Şap Hastalığının Ekonomik Etkileri ve Verim Kayıpları
Ali Eroğlu, şap hastalığının hayvan sağlığını tehdit etmesinin yanı sıra ülke ekonomisine de büyük darbe vurduğunu belirtti. Hastalığın yol açtığı verim kayıpları oldukça endişe verici boyutlarda.
- Süt Verimi Kaybı: Hastalık nedeniyle süt veriminde yüzde 70‘e varan düşüşler yaşanmaktadır.
- Et Verimi Kaybı: Et veriminde ise kayıp oranı yüzde 40‘a kadar çıkabilmektedir.
Eroğlu, hastalığı atlatan hayvanların eski verim seviyelerine dönmesinin uzun zaman aldığını, bu durumun hayvancılık ekonomisi için sürdürülebilir olmadığını ifade etti.
“Sadece şunu tekrar vurgulamak lazım insan sağlığı açısından tehlikeli bir hastalık değil. Ancak hayvanlarda özellikle süt veriminde büyük kayıplar oluyor, yüzde 70’e varan. Yine et veriminde yüzde 40’a kadar. Dolayısıyla hayvancılığın verimi, hayvancılık ekonomisi açısından önemli dikkat edilmesi gereken bir hastalık.”

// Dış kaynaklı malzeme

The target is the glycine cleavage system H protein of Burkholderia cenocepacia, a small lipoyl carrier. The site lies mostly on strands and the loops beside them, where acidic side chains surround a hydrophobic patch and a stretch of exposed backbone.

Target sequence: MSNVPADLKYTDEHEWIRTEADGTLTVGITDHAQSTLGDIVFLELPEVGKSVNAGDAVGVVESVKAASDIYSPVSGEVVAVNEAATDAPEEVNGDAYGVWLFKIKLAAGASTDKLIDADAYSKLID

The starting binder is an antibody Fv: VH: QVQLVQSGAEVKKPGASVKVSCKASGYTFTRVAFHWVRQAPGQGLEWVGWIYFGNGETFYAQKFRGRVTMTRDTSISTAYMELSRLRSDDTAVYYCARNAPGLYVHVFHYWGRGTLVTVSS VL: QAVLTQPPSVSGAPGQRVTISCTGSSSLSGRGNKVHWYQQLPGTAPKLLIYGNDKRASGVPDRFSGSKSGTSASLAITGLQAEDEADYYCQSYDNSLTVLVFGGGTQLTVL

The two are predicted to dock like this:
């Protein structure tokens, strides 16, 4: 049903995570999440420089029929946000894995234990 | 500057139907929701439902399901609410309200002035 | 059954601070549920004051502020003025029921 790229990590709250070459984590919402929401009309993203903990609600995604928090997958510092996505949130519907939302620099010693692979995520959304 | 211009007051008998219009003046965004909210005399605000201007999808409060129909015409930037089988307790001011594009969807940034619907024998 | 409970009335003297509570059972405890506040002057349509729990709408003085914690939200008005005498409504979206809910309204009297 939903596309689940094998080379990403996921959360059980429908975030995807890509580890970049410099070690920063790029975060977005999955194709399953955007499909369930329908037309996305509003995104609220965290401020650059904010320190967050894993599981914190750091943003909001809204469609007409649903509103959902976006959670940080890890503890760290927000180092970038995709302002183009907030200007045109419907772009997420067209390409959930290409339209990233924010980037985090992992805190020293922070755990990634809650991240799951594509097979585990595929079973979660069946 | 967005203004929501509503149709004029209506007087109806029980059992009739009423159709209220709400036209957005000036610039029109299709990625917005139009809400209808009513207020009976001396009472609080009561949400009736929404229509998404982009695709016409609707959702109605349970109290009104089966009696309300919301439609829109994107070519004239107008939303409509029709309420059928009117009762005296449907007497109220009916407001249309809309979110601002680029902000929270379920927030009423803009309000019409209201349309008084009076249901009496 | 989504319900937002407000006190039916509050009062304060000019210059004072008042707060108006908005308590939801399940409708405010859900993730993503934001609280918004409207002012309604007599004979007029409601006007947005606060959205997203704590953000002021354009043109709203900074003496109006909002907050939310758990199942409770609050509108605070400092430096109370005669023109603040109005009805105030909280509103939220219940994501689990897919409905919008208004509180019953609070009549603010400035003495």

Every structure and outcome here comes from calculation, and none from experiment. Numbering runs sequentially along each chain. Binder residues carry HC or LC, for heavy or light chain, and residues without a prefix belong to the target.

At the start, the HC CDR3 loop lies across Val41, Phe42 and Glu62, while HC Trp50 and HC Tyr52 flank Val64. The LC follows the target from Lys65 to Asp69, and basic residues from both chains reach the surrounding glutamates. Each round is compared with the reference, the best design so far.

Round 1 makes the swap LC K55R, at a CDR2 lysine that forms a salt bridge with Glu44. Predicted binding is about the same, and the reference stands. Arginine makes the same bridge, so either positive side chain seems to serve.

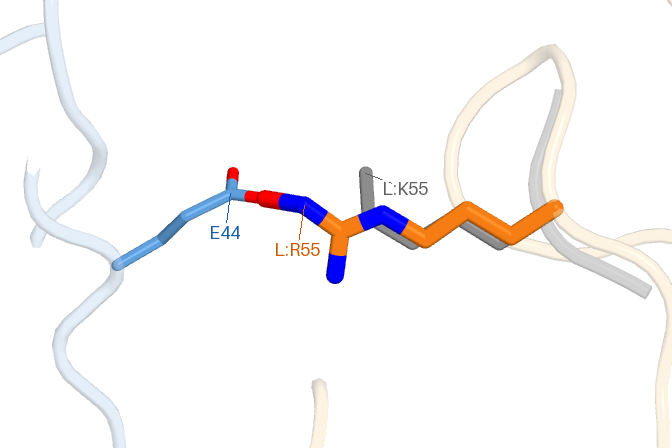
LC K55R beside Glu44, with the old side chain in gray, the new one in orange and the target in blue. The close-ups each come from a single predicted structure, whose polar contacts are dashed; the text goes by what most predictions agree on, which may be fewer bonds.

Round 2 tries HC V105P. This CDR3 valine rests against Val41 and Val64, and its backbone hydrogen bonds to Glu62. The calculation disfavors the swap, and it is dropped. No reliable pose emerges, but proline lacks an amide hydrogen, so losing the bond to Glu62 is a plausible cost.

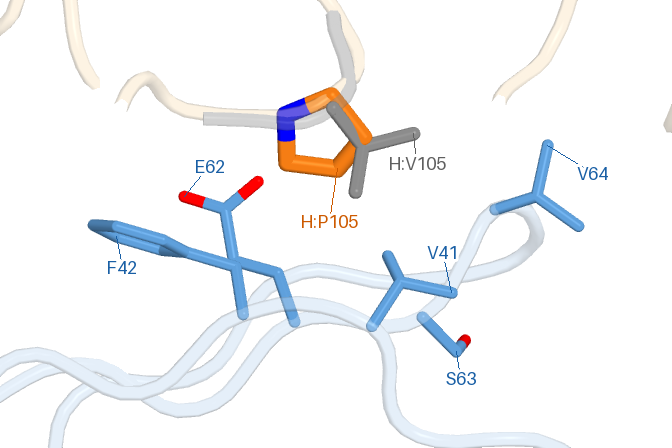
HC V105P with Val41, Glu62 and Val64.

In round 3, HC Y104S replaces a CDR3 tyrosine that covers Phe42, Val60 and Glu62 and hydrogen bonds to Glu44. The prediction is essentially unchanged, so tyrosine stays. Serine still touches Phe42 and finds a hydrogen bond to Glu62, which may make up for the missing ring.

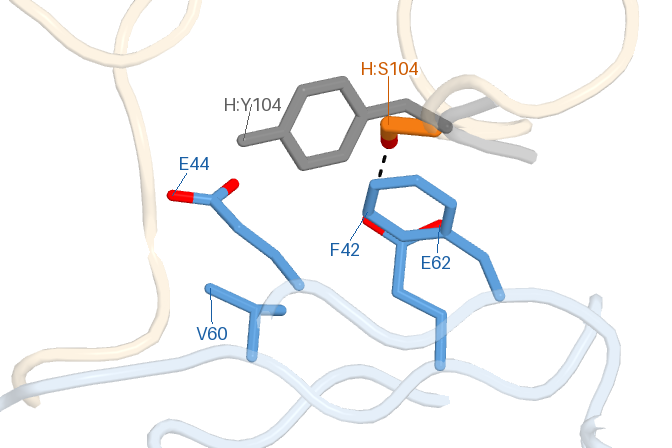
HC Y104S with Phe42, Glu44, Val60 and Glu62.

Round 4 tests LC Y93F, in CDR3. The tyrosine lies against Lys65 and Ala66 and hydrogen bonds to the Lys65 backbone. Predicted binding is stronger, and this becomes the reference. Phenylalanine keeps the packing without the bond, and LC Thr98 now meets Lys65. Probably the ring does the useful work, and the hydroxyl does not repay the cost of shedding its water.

Acil Aşılama ve Alınan Önlemler
Hastalığın kontrol altına alınabilmesi için atılması gereken adımlara dikkat çeken Eroğlu, acil ve kapsamlı bir aşılama programının hayati önem taşıdığını söyledi.

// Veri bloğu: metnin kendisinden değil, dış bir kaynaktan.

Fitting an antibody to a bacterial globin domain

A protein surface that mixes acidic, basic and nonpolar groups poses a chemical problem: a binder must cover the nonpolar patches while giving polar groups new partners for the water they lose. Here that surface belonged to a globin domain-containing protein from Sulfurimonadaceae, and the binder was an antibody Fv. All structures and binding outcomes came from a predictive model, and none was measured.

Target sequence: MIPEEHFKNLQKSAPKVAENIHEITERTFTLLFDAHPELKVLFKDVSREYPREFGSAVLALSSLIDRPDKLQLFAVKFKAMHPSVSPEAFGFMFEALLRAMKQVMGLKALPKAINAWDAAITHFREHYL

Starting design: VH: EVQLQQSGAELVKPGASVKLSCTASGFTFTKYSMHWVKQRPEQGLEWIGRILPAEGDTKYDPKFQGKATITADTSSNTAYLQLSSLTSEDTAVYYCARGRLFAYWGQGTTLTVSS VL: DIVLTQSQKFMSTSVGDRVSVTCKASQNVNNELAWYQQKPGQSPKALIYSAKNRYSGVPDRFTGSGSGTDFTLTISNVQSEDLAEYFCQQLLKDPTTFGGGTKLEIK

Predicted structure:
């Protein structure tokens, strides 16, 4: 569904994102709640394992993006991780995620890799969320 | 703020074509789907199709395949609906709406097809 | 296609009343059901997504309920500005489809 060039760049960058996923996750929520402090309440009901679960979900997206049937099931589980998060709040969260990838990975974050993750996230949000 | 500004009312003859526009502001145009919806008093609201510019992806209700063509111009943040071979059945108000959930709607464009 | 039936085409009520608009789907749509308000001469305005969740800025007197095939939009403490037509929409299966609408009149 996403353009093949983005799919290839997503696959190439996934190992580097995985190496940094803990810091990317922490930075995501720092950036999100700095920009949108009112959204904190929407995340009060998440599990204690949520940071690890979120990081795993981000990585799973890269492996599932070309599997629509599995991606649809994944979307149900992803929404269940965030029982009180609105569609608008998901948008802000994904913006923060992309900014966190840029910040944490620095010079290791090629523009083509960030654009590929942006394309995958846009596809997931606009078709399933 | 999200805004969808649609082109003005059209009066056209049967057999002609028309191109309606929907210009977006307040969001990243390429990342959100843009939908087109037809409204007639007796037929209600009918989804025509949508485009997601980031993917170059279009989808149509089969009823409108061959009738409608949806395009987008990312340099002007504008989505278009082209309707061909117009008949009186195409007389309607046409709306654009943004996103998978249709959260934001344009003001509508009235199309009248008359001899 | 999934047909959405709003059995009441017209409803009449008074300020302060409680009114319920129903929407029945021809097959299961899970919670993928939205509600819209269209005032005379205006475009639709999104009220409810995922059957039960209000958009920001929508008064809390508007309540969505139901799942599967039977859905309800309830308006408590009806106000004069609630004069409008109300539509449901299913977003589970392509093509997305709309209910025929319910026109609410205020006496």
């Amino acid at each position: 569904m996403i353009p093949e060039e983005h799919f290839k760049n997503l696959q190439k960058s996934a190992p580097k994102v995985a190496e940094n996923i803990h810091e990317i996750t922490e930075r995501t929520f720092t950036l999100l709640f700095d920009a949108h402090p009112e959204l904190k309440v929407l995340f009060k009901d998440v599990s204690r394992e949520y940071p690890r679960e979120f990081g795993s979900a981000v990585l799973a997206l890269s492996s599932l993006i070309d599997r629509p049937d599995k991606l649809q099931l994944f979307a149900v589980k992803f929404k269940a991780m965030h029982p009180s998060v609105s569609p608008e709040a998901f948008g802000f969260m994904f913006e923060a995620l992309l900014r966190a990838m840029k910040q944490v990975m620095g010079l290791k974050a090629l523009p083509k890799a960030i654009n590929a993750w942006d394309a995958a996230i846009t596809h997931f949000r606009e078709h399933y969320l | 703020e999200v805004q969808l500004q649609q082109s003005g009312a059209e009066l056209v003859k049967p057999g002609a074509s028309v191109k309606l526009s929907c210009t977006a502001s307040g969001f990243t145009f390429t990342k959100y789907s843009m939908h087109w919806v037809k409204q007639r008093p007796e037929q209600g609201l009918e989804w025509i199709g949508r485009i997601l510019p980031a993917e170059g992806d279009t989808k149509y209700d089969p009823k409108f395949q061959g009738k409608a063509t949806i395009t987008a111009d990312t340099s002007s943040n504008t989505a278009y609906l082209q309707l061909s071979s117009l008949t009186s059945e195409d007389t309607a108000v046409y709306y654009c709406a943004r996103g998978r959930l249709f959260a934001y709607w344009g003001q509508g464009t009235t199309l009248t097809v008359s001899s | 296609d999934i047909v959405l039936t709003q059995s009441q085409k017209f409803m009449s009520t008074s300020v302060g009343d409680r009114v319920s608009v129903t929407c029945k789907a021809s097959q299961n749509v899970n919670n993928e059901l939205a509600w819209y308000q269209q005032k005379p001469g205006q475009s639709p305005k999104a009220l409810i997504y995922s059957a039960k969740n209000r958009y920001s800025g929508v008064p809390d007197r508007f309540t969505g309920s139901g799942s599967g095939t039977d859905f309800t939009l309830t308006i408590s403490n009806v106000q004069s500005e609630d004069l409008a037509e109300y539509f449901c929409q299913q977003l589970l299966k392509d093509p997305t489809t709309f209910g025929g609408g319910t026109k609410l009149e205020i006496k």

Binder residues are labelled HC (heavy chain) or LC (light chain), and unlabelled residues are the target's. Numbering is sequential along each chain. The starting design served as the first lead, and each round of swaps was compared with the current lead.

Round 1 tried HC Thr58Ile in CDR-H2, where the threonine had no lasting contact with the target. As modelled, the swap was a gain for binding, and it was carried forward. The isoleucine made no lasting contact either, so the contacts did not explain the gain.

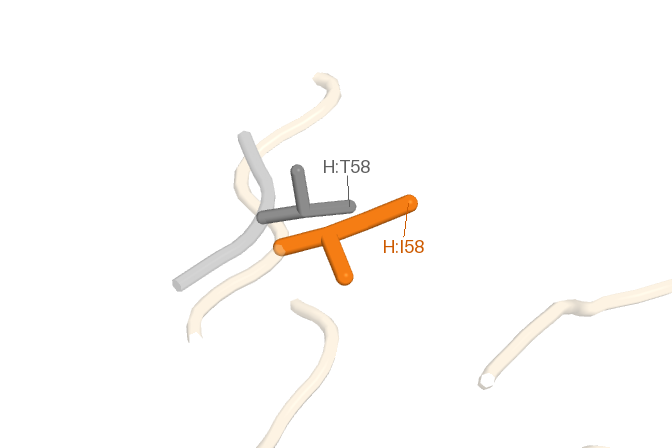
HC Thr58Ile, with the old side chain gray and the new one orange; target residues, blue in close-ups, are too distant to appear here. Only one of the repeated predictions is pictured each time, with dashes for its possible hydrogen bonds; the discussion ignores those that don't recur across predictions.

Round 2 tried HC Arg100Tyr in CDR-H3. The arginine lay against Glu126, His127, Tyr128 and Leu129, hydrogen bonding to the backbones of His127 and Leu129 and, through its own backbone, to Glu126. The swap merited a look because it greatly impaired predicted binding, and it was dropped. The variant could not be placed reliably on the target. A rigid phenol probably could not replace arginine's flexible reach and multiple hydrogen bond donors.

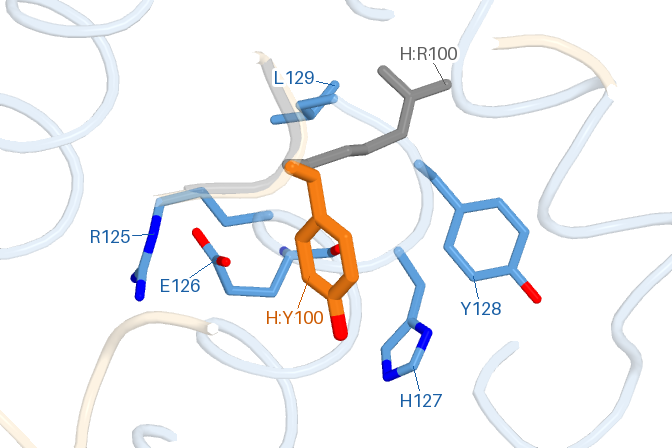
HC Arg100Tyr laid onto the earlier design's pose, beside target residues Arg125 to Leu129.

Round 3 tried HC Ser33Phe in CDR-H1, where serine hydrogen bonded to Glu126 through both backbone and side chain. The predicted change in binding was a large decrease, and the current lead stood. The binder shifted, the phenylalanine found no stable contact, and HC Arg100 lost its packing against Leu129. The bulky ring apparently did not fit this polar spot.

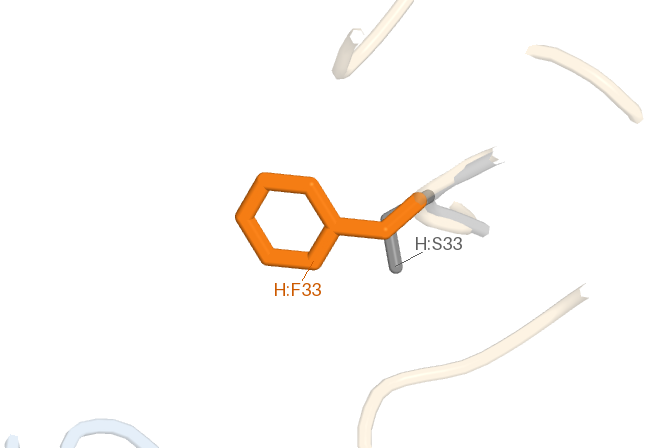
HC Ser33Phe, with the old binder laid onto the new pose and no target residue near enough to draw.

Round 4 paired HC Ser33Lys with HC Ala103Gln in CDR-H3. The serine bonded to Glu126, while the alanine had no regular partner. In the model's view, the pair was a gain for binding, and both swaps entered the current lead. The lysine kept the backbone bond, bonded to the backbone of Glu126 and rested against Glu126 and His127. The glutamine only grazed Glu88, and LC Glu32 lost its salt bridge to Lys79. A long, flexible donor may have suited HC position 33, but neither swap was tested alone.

Aşılama Süreci ve Bağışıklık
“Şap hastalığı çift tırnaklılarda, büyükbaş ve küçükbaş hayvanlarda görülen bir hastalık. En az yüzde 80 popülasyonunun kısa sürede aşılanması lazım,” diyen Eroğlu, aşılama sonrası bağışıklığın oluşması için yaklaşık 3 haftalık bir süre gerektiğini belirtti. Tarım ve Orman Bakanlığı’nın Dünya Hayvan Sağlığı Örgütü’ne (WOAH) gerekli bildirimleri yaptığını ve 81 ile hayvan hareketlerinin durdurulması gibi tedbirleri içeren bir yönerge gönderdiğini ekledi.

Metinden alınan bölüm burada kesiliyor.